Exercise -> Please return all lines in the listing holding the word "Repeated".

»»

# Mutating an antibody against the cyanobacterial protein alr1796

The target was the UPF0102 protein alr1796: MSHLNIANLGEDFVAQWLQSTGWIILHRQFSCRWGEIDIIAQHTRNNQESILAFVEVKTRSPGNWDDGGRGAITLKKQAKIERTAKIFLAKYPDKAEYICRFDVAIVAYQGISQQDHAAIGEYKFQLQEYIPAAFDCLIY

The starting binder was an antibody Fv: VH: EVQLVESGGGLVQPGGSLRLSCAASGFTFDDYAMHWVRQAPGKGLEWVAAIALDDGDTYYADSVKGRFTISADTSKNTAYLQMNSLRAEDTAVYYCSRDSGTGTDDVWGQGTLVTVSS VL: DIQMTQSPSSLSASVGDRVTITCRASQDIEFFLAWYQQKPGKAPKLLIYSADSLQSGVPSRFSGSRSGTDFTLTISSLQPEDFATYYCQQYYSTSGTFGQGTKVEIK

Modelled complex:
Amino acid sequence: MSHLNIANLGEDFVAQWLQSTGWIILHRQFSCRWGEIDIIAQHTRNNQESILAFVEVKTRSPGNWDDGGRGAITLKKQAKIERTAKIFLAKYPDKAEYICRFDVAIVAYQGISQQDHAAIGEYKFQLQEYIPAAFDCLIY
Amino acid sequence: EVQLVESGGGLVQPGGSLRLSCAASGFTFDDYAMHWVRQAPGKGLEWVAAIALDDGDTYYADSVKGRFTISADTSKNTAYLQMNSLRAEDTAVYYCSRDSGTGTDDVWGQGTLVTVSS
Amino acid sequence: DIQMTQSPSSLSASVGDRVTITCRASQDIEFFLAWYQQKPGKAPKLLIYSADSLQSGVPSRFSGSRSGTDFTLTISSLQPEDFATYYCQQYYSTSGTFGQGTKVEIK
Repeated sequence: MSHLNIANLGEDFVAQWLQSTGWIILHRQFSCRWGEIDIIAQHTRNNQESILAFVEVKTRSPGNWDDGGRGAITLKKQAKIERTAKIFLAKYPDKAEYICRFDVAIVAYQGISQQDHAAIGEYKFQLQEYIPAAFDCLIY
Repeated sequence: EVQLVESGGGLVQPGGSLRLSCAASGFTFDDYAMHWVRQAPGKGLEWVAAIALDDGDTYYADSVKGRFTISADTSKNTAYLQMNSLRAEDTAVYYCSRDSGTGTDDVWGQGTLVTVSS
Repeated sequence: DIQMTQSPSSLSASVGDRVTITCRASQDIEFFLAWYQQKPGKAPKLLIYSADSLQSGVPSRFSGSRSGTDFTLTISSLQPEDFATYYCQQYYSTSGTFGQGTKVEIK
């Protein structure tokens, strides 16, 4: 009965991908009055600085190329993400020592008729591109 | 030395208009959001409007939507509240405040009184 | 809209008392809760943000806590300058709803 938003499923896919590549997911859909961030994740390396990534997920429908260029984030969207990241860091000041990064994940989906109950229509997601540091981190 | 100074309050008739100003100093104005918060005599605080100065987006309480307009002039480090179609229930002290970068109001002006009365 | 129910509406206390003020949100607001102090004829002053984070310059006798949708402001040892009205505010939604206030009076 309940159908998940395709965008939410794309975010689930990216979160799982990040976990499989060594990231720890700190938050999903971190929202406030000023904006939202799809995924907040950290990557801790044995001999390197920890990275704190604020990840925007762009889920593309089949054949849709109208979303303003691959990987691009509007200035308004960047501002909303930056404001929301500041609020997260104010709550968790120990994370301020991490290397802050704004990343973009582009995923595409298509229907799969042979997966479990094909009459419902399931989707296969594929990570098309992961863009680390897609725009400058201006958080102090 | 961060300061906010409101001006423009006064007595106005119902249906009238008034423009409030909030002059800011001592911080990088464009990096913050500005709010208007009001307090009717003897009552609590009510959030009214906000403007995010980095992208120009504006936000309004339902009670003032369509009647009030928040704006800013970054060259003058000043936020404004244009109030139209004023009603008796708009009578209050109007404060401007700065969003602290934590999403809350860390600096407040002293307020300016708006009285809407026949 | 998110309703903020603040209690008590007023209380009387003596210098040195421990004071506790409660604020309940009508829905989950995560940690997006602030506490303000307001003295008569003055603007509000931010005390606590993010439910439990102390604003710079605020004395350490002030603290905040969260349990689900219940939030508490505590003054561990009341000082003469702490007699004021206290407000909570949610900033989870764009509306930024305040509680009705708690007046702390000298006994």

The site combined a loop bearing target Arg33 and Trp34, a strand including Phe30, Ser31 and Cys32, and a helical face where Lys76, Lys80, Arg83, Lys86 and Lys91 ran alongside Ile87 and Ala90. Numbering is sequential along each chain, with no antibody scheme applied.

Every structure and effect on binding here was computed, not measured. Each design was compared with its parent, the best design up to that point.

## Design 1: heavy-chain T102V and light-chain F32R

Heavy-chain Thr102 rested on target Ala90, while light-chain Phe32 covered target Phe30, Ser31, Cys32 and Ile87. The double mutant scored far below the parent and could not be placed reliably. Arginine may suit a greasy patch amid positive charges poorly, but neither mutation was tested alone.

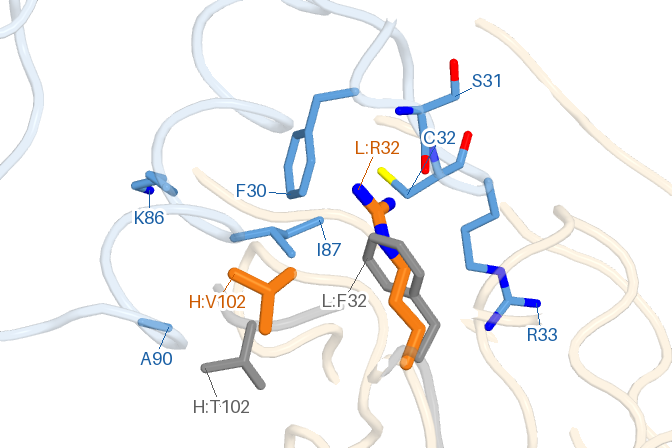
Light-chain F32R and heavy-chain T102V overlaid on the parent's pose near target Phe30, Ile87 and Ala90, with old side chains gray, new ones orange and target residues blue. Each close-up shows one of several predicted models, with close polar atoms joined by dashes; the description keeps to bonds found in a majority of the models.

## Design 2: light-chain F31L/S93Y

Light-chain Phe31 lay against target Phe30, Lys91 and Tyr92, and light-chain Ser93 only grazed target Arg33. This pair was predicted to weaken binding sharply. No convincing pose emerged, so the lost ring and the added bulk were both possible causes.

««

Output of the task ->
Repeated sequence: MSHLNIANLGEDFVAQWLQSTGWIILHRQFSCRWGEIDIIAQHTRNNQESILAFVEVKTRSPGNWDDGGRGAITLKKQAKIERTAKIFLAKYPDKAEYICRFDVAIVAYQGISQQDHAAIGEYKFQLQEYIPAAFDCLIY
Repeated sequence: EVQLVESGGGLVQPGGSLRLSCAASGFTFDDYAMHWVRQAPGKGLEWVAAIALDDGDTYYADSVKGRFTISADTSKNTAYLQMNSLRAEDTAVYYCSRDSGTGTDDVWGQGTLVTVSS
Repeated sequence: DIQMTQSPSSLSASVGDRVTITCRASQDIEFFLAWYQQKPGKAPKLLIYSADSLQSGVPSRFSGSRSGTDFTLTISSLQPEDFATYYCQQYYSTSGTFGQGTKVEIK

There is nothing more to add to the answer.